And finally, sarcasm. The camera industry is hurting. Adobe thinks they're a necessary service. It seems the perfect time to announce: "Subscribe to Adobe Creative Cloud and get a DSLR for US$199 with your two-year contract*." *Some restrictions apply; DSLR is locked to Adobe software during the term of your contract.

And Here Start the Discounts
May 8, 2013 (news & commentary)--
Inventory must be piling up on Nikon. The latest offer is a D3100 plus both the 18-55mm and 55-200mm DX lenses for US$499.95 with free next day air shipping from the Nikon Online Store. The free shipping is only available today and tomorrow, but the two-lens kit price is available through June 1st.

The fact that there are plentiful D90, D3100, D5100, and D7000 products still available new means that Nikon miscalculated and built too much inventory for demand. At some point, you have to fire sale these things and get them off your balance sheet. I don't think that's the last we've seen of previous generation sales. The real question is when does the problem become so bad that we start seeing aggressive deals on current generation gear?

Cloudy Days
May 8, 2013 (commentary)--
Having had two long bus rides yesterday staring into the looming clouds, I have a few more words to write about Adobe's move to Creative Cloud applications (see Monday's story, below). I probably got more email on Adobe's change than any other subject in recent history; I'm still digging through it. Thanks for the feedback, it has helped me focus my own thoughts a bit more.

First a clarification/update: Tom Hogardy sent me an email while I was traveling to clarify the ACR/Photoshop CS6 relationship. I had quoted him as saying there would be one more ACR release for CS6 users. He wrote "I intend to provide Camera Raw updates for as long as we continue to sell CS6." Of course, we don't know how long Adobe intends to sell CS6, so this is still a bit of a vague promise, but it's still potentially better than the way I originally wrote it. Thanks, Tom, for the correction.

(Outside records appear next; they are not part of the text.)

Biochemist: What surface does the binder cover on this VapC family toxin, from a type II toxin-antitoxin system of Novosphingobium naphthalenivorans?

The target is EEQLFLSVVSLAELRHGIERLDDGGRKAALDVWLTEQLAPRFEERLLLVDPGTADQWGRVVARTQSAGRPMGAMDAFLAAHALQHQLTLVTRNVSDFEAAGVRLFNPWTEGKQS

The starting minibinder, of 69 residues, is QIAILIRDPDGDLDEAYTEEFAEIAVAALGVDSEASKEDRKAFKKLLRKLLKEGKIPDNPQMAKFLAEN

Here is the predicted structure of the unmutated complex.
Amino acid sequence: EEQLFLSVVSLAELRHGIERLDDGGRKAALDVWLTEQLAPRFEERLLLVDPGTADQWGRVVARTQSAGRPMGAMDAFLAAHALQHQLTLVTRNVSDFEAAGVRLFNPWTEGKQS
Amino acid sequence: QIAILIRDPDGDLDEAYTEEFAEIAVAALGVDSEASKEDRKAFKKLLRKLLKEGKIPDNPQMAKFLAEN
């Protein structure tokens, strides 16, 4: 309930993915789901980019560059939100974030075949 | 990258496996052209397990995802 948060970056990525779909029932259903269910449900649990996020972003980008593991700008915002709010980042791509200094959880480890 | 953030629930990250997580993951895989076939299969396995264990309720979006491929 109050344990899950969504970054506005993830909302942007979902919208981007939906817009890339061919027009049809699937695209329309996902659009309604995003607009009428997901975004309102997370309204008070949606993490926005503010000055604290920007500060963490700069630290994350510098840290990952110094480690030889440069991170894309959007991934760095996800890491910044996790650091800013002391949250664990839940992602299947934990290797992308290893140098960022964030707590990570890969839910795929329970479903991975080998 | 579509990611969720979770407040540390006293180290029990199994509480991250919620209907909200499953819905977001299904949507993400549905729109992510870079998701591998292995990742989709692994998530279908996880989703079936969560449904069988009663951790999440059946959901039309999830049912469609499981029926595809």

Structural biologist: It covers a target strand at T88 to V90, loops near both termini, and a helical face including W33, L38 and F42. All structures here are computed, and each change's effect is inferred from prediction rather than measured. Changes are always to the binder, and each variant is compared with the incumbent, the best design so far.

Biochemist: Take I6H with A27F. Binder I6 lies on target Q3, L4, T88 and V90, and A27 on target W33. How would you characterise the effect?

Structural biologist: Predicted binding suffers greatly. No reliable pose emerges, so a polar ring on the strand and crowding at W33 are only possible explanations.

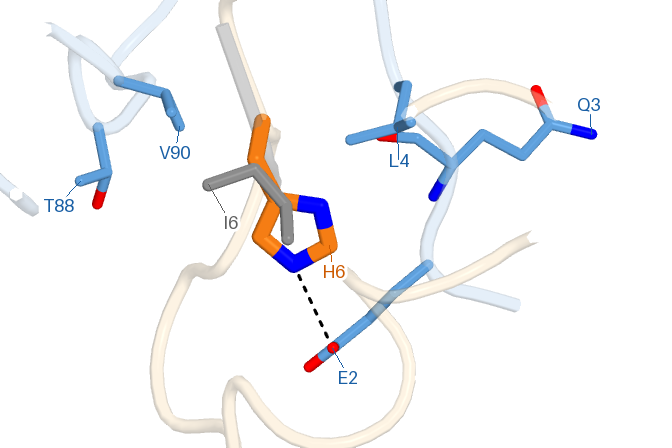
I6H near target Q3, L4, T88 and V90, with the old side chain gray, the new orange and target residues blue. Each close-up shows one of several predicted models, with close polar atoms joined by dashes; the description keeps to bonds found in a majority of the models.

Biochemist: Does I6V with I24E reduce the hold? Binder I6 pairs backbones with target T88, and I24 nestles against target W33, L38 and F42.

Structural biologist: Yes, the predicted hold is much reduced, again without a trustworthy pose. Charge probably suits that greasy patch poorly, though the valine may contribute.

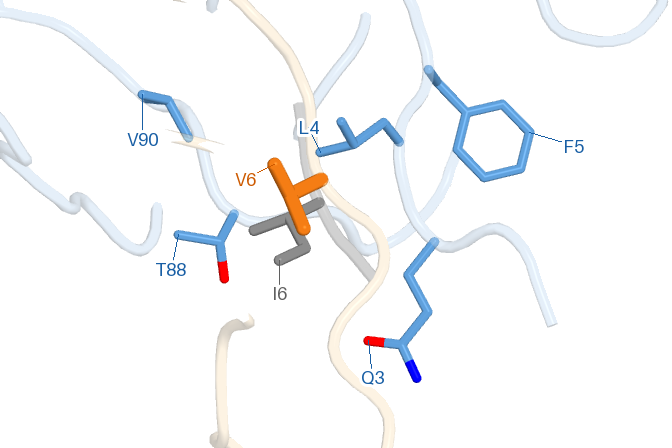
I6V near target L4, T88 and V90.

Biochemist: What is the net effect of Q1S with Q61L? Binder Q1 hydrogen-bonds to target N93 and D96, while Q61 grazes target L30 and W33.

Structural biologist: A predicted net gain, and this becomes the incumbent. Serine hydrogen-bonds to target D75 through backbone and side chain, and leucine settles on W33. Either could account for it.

Now, onto my further thoughts:

  • Current pricing -- Some are pleased, some aren't. This is part of the problem with making a major disruption like this. The ones that are pleased tend to be users of multiple Creative Suite applications. The more Adobe applications you use, the more you tend to be pleased, mainly because the pricing is essentially "one app = x a month, two or more apps = 2x a month. Adobe's key accounts--businesses, bigger agencies, etc.--are likely to be pleased because the pricing is on the favorable side for them and they can turn "seats" on and off at will, which is great when you have temps, interns, and other folk that come and go in your organization.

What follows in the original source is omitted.